Biholomorphic illustration
In function theory , a biholomorphic or simple mapping is a bijective holomorphic mapping with a holomorphic inverse mapping . Sometimes, however, a simple mapping is also understood as an injective (not necessarily bijective), holomorphic mapping.
properties
- A bijective holomorphic mapping is always biholomorphic. In the one-dimensional case this follows directly from the theorem about implicit functions , in higher dimensions from Osgood's theorem .
- In the one-dimensional case, a biholomorphic map is a conformal map . Conversely, a bijective, continuously differentiable mapping of areas of the complex plane , which is conformal and orientation- preserving and whose derivation does not disappear, is also biholomorphic.

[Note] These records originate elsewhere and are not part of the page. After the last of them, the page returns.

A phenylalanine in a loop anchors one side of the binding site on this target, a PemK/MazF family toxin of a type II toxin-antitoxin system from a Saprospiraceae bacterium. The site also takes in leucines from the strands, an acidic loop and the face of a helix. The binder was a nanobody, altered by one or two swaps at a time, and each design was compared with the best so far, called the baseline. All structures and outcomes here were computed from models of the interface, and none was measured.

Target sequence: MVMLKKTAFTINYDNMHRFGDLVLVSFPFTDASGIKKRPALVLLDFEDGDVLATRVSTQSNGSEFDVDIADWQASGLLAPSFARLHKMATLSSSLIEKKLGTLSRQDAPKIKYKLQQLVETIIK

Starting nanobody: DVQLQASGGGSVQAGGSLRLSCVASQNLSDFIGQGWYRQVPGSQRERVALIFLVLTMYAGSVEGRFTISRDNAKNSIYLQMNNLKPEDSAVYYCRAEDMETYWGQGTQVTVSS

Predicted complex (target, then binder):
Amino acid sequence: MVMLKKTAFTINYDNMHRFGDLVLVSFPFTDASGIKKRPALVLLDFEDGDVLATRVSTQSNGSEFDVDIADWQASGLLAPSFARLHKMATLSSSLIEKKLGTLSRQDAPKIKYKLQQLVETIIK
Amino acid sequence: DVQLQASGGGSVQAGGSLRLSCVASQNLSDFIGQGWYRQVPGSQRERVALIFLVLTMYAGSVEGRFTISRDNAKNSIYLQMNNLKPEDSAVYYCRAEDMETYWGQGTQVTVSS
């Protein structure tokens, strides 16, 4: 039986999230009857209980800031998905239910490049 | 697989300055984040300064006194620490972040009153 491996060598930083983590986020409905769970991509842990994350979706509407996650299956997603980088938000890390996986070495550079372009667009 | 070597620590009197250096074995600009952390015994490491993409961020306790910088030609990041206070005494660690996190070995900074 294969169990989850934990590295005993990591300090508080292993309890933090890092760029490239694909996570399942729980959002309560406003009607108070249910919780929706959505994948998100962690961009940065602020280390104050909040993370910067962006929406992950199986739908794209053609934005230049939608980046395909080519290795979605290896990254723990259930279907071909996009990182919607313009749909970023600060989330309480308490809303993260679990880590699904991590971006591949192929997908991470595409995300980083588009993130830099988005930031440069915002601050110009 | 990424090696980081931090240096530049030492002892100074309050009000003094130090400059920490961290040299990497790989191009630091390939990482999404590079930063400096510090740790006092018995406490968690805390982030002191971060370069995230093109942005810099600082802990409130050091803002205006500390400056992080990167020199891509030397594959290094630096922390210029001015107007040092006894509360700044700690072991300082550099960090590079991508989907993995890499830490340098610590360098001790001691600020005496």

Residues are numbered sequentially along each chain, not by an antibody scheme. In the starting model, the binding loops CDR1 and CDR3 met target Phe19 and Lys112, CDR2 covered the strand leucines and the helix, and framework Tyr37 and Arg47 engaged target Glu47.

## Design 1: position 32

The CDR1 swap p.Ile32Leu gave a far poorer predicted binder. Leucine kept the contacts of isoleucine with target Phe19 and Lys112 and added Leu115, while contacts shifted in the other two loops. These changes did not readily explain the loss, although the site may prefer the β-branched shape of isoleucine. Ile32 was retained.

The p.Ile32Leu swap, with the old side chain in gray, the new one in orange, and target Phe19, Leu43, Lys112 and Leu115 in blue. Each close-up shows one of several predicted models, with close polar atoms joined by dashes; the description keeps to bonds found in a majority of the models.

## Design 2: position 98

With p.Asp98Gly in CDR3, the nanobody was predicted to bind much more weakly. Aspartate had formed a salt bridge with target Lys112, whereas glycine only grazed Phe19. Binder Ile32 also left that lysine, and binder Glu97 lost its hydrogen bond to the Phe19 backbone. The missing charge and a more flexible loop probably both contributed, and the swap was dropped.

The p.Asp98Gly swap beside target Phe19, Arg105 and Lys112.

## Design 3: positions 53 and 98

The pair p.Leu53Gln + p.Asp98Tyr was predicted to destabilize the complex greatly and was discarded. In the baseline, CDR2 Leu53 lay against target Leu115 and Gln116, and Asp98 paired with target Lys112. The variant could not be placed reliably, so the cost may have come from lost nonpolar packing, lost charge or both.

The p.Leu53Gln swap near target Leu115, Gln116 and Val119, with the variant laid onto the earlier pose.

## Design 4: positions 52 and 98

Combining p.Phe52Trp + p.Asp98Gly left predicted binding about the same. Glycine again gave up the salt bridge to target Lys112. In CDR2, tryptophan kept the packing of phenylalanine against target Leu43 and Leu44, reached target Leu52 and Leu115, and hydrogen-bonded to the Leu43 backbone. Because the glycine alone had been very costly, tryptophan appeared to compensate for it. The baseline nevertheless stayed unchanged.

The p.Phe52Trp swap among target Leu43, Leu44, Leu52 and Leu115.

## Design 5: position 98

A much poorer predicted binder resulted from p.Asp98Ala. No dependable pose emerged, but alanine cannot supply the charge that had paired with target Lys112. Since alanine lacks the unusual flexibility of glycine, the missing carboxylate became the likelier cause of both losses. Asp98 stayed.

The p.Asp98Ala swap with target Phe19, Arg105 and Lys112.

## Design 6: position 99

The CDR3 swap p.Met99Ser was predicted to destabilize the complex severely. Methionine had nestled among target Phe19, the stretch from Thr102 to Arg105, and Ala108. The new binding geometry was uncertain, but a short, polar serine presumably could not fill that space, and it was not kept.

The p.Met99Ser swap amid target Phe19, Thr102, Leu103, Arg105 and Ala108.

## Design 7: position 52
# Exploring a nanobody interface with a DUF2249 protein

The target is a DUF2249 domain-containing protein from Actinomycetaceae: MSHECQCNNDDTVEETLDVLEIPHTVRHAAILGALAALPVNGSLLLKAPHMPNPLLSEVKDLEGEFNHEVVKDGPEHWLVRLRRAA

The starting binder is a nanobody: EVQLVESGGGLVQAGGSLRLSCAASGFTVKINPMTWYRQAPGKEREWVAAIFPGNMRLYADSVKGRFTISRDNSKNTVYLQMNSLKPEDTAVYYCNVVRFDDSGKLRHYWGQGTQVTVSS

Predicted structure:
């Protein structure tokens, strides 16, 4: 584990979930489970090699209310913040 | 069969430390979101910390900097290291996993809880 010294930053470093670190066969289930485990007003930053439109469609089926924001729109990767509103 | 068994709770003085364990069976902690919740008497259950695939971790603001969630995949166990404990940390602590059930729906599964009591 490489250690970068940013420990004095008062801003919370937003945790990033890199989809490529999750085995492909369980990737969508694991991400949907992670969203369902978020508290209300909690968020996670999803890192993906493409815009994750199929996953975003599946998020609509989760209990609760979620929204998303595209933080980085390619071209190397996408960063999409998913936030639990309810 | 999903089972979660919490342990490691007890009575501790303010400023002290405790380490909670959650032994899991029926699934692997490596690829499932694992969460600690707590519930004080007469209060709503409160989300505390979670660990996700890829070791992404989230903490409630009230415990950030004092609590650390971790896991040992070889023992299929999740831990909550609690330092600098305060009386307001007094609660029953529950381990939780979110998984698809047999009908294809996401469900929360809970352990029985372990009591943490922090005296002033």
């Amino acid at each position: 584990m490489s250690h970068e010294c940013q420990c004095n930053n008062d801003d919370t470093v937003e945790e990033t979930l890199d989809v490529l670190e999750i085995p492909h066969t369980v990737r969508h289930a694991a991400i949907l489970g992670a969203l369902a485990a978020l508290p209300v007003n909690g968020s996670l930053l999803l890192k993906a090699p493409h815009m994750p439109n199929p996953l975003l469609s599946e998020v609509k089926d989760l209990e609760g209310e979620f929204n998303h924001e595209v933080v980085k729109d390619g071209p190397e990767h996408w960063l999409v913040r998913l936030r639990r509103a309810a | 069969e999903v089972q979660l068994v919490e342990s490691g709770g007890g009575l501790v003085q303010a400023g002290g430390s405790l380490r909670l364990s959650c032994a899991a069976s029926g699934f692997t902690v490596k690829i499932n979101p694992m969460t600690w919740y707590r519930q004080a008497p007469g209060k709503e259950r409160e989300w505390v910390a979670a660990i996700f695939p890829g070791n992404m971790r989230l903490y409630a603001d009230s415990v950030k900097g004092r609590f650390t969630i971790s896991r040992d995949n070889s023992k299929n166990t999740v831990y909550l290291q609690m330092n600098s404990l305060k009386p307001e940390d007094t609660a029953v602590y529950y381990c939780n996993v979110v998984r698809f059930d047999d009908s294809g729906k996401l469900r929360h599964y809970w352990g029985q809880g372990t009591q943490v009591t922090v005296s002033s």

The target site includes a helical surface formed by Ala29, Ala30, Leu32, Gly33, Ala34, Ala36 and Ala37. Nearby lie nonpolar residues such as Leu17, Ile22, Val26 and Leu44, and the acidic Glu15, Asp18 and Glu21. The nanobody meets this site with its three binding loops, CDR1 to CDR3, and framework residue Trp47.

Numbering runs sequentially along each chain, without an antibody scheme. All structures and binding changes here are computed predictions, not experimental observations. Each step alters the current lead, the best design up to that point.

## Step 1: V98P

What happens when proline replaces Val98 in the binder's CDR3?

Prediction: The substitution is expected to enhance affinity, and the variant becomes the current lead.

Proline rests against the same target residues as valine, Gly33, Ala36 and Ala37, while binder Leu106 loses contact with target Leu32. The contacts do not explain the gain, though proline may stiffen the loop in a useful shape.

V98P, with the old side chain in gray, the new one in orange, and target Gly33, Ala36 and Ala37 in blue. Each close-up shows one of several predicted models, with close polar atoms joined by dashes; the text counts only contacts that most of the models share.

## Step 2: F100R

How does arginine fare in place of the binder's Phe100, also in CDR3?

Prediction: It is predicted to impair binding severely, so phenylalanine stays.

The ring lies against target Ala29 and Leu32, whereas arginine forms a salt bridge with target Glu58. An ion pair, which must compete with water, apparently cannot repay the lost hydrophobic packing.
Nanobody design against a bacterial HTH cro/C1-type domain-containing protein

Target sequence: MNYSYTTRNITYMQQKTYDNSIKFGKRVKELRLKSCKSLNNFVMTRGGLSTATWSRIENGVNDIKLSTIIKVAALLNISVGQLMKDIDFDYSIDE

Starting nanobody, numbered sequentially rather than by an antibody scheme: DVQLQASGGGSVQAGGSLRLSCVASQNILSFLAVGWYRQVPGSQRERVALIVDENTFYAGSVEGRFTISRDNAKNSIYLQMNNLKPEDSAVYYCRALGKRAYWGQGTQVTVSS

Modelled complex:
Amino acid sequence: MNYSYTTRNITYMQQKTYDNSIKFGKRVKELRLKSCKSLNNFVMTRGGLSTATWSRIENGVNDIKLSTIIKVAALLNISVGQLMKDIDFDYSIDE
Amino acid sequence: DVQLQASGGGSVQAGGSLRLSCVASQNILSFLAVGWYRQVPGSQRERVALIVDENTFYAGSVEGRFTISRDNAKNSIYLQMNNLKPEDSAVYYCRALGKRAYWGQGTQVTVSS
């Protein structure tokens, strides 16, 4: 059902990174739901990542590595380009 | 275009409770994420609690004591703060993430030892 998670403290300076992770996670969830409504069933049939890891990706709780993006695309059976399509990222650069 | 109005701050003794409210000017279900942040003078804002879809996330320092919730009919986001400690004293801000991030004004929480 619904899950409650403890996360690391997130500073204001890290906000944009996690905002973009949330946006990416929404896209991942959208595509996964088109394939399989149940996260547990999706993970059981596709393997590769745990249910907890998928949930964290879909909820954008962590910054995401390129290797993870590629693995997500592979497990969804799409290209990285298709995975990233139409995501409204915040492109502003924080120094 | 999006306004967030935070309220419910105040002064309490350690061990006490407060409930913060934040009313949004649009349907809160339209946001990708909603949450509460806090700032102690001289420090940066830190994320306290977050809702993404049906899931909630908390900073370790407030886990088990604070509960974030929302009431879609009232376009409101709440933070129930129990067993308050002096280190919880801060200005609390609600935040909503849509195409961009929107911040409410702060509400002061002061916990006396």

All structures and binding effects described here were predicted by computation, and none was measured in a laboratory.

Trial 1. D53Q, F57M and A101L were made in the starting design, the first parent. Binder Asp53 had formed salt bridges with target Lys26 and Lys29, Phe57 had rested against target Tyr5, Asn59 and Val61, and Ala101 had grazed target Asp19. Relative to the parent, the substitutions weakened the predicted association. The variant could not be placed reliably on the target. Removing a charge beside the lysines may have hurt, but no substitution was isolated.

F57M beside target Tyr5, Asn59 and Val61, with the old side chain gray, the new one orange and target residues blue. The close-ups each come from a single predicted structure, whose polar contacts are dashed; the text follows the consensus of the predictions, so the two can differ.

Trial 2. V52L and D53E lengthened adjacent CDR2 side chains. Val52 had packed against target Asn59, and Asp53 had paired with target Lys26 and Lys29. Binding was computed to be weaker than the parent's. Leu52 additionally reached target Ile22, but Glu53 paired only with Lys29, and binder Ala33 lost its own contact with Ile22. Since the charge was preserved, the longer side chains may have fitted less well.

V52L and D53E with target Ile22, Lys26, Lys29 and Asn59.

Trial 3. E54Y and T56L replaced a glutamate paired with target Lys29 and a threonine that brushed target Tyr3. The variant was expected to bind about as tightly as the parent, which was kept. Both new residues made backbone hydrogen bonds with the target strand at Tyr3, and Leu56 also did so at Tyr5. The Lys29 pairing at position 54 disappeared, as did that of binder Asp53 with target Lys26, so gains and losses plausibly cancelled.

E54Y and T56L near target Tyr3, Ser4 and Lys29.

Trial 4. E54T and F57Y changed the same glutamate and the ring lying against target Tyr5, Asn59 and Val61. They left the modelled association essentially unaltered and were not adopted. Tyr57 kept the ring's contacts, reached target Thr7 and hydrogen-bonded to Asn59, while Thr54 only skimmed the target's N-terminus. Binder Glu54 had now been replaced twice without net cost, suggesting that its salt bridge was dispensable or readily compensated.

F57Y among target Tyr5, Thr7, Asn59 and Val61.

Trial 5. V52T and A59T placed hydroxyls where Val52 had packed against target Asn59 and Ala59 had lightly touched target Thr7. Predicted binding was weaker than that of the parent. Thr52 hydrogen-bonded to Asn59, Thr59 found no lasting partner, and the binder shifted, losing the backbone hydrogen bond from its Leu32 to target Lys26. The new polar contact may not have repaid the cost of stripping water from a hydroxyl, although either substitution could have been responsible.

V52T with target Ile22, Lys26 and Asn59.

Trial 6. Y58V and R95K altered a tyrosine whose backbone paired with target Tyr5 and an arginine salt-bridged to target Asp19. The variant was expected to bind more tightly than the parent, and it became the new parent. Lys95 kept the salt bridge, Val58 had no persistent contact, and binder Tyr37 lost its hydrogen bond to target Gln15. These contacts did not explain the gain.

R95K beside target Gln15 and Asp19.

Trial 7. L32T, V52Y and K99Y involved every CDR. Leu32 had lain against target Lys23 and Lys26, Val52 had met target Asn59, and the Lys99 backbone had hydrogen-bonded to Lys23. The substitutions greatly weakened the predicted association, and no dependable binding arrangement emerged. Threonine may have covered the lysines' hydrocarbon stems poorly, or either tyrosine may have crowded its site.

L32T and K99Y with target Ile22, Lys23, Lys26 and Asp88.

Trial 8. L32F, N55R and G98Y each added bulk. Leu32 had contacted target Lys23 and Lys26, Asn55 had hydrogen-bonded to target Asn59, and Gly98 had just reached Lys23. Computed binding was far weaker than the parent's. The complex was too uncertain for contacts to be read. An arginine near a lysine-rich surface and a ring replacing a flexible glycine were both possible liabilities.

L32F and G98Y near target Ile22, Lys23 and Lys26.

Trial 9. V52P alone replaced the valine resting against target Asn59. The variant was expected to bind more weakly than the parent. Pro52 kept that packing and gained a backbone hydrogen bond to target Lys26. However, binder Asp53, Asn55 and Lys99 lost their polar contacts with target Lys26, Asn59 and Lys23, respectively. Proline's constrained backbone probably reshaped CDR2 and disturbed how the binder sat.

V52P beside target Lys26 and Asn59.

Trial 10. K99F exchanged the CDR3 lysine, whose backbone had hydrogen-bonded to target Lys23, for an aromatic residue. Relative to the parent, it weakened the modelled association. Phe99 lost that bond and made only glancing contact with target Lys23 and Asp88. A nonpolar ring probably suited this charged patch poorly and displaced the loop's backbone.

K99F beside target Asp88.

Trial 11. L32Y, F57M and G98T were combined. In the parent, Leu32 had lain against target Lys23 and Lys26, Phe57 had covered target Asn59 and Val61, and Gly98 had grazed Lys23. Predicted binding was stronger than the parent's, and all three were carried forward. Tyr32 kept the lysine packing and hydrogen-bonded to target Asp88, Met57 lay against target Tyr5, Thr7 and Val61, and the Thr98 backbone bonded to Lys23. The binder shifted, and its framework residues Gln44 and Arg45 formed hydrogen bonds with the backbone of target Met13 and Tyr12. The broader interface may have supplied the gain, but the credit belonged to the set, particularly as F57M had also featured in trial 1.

- A biholomorphic map is actually .
One-dimensional examples
The linear function
- (with as complex numbers) results
- for and a shift ( translation )
- for real and positive a centric stretching with the stretching factor and stretching center ;
- for and a turn . If you use polar coordinates for the number , the “point” can be identified by (see Fig. 1). Because
is obtained with the Euler formula
- .
If is set, is and thus
- .
The point (with the argument ( radian measure ) φ _{z} and the amount r = r _{z} ) thus merges into the point (with φ _{a} + φ _{z} ) and the amount r _{z} , which is a rotation. _{}_{}_{}_{}_{}
- for and a twist stretch .
For example, the rotational stretching converts the point into the image point . The image points of two further points, which can form a triangle with the first, can also be calculated so that the image triangle can be drawn and this rotational stretching can thus be easily illustrated.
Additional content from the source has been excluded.